PROBLEM TO SOLVE:
Each line of the data must reappear exactly in your answer, with no images included.
===== SOURCE INFORMATION
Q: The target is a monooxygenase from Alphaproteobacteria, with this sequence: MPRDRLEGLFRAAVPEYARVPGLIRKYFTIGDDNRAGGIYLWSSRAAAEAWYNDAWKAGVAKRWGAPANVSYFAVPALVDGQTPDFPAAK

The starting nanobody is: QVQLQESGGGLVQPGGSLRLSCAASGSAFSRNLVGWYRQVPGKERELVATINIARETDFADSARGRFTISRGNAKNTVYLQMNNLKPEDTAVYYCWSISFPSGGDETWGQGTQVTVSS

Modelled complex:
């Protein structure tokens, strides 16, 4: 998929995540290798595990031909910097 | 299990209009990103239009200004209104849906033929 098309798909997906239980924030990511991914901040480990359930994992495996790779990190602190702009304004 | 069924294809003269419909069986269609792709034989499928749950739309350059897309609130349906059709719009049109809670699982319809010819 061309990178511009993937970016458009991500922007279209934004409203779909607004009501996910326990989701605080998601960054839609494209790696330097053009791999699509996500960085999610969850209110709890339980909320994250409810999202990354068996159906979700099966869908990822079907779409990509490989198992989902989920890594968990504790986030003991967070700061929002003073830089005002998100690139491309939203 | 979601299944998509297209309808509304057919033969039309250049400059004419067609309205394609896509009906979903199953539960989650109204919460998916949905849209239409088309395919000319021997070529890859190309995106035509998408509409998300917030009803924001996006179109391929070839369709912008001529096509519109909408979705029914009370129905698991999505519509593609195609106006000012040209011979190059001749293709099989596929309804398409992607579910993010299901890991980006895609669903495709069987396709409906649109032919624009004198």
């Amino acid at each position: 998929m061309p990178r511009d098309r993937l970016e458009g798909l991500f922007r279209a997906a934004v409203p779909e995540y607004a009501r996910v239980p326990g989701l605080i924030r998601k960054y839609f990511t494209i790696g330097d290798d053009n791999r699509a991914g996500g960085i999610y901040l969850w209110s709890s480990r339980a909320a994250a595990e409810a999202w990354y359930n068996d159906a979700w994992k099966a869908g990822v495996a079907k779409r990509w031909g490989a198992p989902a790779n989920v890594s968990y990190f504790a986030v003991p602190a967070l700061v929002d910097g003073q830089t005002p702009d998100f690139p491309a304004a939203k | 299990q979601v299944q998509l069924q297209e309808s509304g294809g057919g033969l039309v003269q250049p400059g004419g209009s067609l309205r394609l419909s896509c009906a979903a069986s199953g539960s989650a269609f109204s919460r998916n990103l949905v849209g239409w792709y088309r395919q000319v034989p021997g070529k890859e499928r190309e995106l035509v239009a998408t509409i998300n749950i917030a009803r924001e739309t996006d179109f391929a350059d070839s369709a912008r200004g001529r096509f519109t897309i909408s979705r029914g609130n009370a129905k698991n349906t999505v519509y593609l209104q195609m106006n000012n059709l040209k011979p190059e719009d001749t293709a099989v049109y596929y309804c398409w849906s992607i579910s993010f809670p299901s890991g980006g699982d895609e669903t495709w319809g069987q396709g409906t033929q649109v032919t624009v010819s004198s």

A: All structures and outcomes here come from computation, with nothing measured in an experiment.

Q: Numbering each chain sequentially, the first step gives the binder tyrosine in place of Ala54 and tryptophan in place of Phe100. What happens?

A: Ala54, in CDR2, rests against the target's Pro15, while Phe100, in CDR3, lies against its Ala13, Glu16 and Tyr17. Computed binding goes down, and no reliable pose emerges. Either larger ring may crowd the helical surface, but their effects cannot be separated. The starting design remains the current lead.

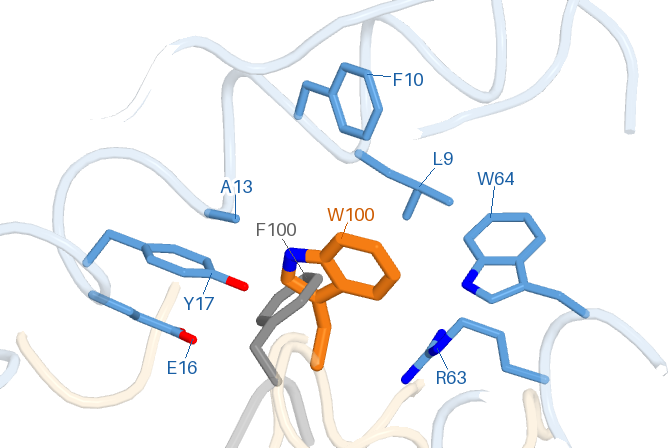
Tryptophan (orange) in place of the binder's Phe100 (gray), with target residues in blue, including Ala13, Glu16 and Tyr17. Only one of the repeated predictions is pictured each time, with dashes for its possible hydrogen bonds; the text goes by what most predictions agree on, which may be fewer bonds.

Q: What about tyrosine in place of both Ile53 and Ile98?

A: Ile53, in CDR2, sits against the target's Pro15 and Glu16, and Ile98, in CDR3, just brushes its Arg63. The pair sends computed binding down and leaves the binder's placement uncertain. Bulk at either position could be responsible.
==========
EXERCISE SOLUTION:
Q: The target is a monooxygenase from Alphaproteobacteria, with this sequence: MPRDRLEGLFRAAVPEYARVPGLIRKYFTIGDDNRAGGIYLWSSRAAAEAWYNDAWKAGVAKRWGAPANVSYFAVPALVDGQTPDFPAAK

The starting nanobody is: QVQLQESGGGLVQPGGSLRLSCAASGSAFSRNLVGWYRQVPGKERELVATINIARETDFADSARGRFTISRGNAKNTVYLQMNNLKPEDTAVYYCWSISFPSGGDETWGQGTQVTVSS

Modelled complex:
């Protein structure tokens, strides 16, 4: 998929995540290798595990031909910097 | 299990209009990103239009200004209104849906033929 098309798909997906239980924030990511991914901040480990359930994992495996790779990190602190702009304004 | 069924294809003269419909069986269609792709034989499928749950739309350059897309609130349906059709719009049109809670699982319809010819 061309990178511009993937970016458009991500922007279209934004409203779909607004009501996910326990989701605080998601960054839609494209790696330097053009791999699509996500960085999610969850209110709890339980909320994250409810999202990354068996159906979700099966869908990822079907779409990509490989198992989902989920890594968990504790986030003991967070700061929002003073830089005002998100690139491309939203 | 979601299944998509297209309808509304057919033969039309250049400059004419067609309205394609896509009906979903199953539960989650109204919460998916949905849209239409088309395919000319021997070529890859190309995106035509998408509409998300917030009803924001996006179109391929070839369709912008001529096509519109909408979705029914009370129905698991999505519509593609195609106006000012040209011979190059001749293709099989596929309804398409992607579910993010299901890991980006895609669903495709069987396709409906649109032919624009004198």
């Amino acid at each position: 998929m061309p990178r511009d098309r993937l970016e458009g798909l991500f922007r279209a997906a934004v409203p779909e995540y607004a009501r996910v239980p326990g989701l605080i924030r998601k960054y839609f990511t494209i790696g330097d290798d053009n791999r699509a991914g996500g960085i999610y901040l969850w209110s709890s480990r339980a909320a994250a595990e409810a999202w990354y359930n068996d159906a979700w994992k099966a869908g990822v495996a079907k779409r990509w031909g490989a198992p989902a790779n989920v890594s968990y990190f504790a986030v003991p602190a967070l700061v929002d910097g003073q830089t005002p702009d998100f690139p491309a304004a939203k | 299990q979601v299944q998509l069924q297209e309808s509304g294809g057919g033969l039309v003269q250049p400059g004419g209009s067609l309205r394609l419909s896509c009906a979903a069986s199953g539960s989650a269609f109204s919460r998916n990103l949905v849209g239409w792709y088309r395919q000319v034989p021997g070529k890859e499928r190309e995106l035509v239009a998408t509409i998300n749950i917030a009803r924001e739309t996006d179109f391929a350059d070839s369709a912008r200004g001529r096509f519109t897309i909408s979705r029914g609130n009370a129905k698991n349906t999505v519509y593609l209104q195609m106006n000012n059709l040209k011979p190059e719009d001749t293709a099989v049109y596929y309804c398409w849906s992607i579910s993010f809670p299901s890991g980006g699982d895609e669903t495709w319809g069987q396709g409906t033929q649109v032919t624009v010819s004198s």

A: All structures and outcomes here come from computation, with nothing measured in an experiment.

Q: Numbering each chain sequentially, the first step gives the binder tyrosine in place of Ala54 and tryptophan in place of Phe100. What happens?

A: Ala54, in CDR2, rests against the target's Pro15, while Phe100, in CDR3, lies against its Ala13, Glu16 and Tyr17. Computed binding goes down, and no reliable pose emerges. Either larger ring may crowd the helical surface, but their effects cannot be separated. The starting design remains the current lead.

Tryptophan (orange) in place of the binder's Phe100 (gray), with target residues in blue, including Ala13, Glu16 and Tyr17. Only one of the repeated predictions is pictured each time, with dashes for its possible hydrogen bonds; the text goes by what most predictions agree on, which may be fewer bonds.

Q: What about tyrosine in place of both Ile53 and Ile98?

A: Ile53, in CDR2, sits against the target's Pro15 and Glu16, and Ile98, in CDR3, just brushes its Arg63. The pair sends computed binding down and leaves the binder's placement uncertain. Bulk at either position could be responsible.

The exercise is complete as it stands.